The artist used the tube directly on the canvas to build the shapes with the necessary thickness.

The frame does not exist, indeed, it exists but is produced by the artist in an imaginative way, distorted, to create a boundary, a pre-frame, that inevitably will be crossed by the famous emotional drippings. The white frame, ephemeral, as a boundary that breaks, but does not sufficiently confine the explosive emotion of the artist.

The colors of the fruits are always dense, surreal, chemical, and tell our time, in their innocent stasis, for their banality, their unhealthy, acidic appearance, like a series of feelings of discomfort, synthetic, as real as tangible, in a truly effective work.

And like every series, the same subject, with dozens and dozens of its marvelous variations, is insistently disseminated in the market, which couldn't be more commercial.
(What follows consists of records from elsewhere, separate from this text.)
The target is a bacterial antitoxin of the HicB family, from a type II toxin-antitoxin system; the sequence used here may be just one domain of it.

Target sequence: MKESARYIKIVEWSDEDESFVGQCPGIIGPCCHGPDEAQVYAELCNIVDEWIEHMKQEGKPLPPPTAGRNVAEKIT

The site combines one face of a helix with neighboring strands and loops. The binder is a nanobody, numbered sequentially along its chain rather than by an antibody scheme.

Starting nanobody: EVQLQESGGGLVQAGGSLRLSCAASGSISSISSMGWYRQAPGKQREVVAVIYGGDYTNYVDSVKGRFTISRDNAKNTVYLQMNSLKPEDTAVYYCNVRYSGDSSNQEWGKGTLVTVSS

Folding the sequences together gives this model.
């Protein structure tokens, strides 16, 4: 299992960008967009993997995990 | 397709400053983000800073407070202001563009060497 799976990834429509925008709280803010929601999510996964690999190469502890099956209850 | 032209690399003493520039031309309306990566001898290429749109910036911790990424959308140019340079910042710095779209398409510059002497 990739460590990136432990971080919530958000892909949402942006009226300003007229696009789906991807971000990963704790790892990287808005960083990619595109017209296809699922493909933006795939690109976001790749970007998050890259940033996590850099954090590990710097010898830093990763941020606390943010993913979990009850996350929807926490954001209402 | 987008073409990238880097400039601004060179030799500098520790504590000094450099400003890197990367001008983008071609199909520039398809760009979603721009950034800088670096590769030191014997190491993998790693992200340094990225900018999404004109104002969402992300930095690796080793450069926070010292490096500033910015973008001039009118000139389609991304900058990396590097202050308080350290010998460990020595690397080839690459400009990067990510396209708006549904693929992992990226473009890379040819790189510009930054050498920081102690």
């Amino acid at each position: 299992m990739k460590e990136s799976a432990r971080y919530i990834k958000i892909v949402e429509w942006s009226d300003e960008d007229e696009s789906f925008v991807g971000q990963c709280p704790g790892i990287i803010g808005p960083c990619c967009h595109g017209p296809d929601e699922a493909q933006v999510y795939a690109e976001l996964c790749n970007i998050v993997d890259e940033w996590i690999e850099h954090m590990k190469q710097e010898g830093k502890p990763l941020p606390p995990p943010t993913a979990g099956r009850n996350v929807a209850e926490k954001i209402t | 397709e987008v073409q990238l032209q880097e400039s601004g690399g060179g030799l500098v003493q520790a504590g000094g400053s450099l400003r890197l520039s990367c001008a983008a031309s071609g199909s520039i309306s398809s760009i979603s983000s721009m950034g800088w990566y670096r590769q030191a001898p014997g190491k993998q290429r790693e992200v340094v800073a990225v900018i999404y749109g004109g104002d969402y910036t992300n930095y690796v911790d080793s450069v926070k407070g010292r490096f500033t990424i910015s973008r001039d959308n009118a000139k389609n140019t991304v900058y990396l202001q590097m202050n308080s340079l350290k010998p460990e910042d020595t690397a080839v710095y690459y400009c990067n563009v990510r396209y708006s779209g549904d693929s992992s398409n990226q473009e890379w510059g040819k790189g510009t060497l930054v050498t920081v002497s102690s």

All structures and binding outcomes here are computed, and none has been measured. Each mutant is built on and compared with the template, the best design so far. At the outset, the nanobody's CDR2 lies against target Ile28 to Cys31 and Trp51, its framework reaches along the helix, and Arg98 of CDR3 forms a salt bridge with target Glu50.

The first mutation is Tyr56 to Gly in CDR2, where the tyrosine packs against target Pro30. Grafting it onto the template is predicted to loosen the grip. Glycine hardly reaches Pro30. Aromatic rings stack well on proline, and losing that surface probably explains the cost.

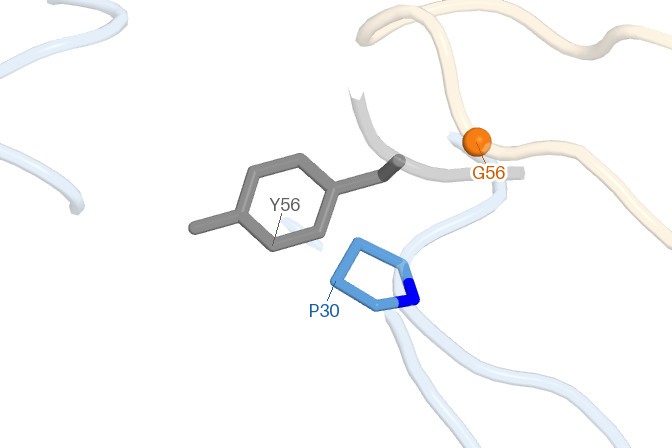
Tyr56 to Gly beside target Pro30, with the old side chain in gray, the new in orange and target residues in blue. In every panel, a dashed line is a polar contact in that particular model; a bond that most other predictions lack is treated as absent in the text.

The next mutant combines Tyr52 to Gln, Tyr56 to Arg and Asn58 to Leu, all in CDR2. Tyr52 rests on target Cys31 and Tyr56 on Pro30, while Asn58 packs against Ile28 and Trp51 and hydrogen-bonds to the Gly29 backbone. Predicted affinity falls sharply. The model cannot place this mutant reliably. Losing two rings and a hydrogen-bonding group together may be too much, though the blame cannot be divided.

Do you know the anecdote? A long time ago, a gallery owner (forgive me if I don't name them, I still have to decide if I should speak very well or very badly of them) packaged an attractive offer for Schifano. Three billion lire in exchange for ten thousand works.

In 1998, when Mario died, after a life of excesses of which I will gradually speak in the following reviews, he had produced over 24,000 works.

Schifano is everywhere, I still see him today in the most modern films... do you remember "Sorry but I call you love"? well, at the entrance of Raul Bova's house, the prop designers hung a "Campo di Pane... and in "Manual of Love"? In Fabio Volo's kitchen, there's an "Acerbo". And again. In Sordi's movie "Sono un fenomeno paranormale", his bedroom is full... And again, the best: in the movie "Culo e camicia" in the episode with Pozzetto and Mastelloni, while they dance you can spot a spectacular "Palma" that made me jump. Cinecittà overflows...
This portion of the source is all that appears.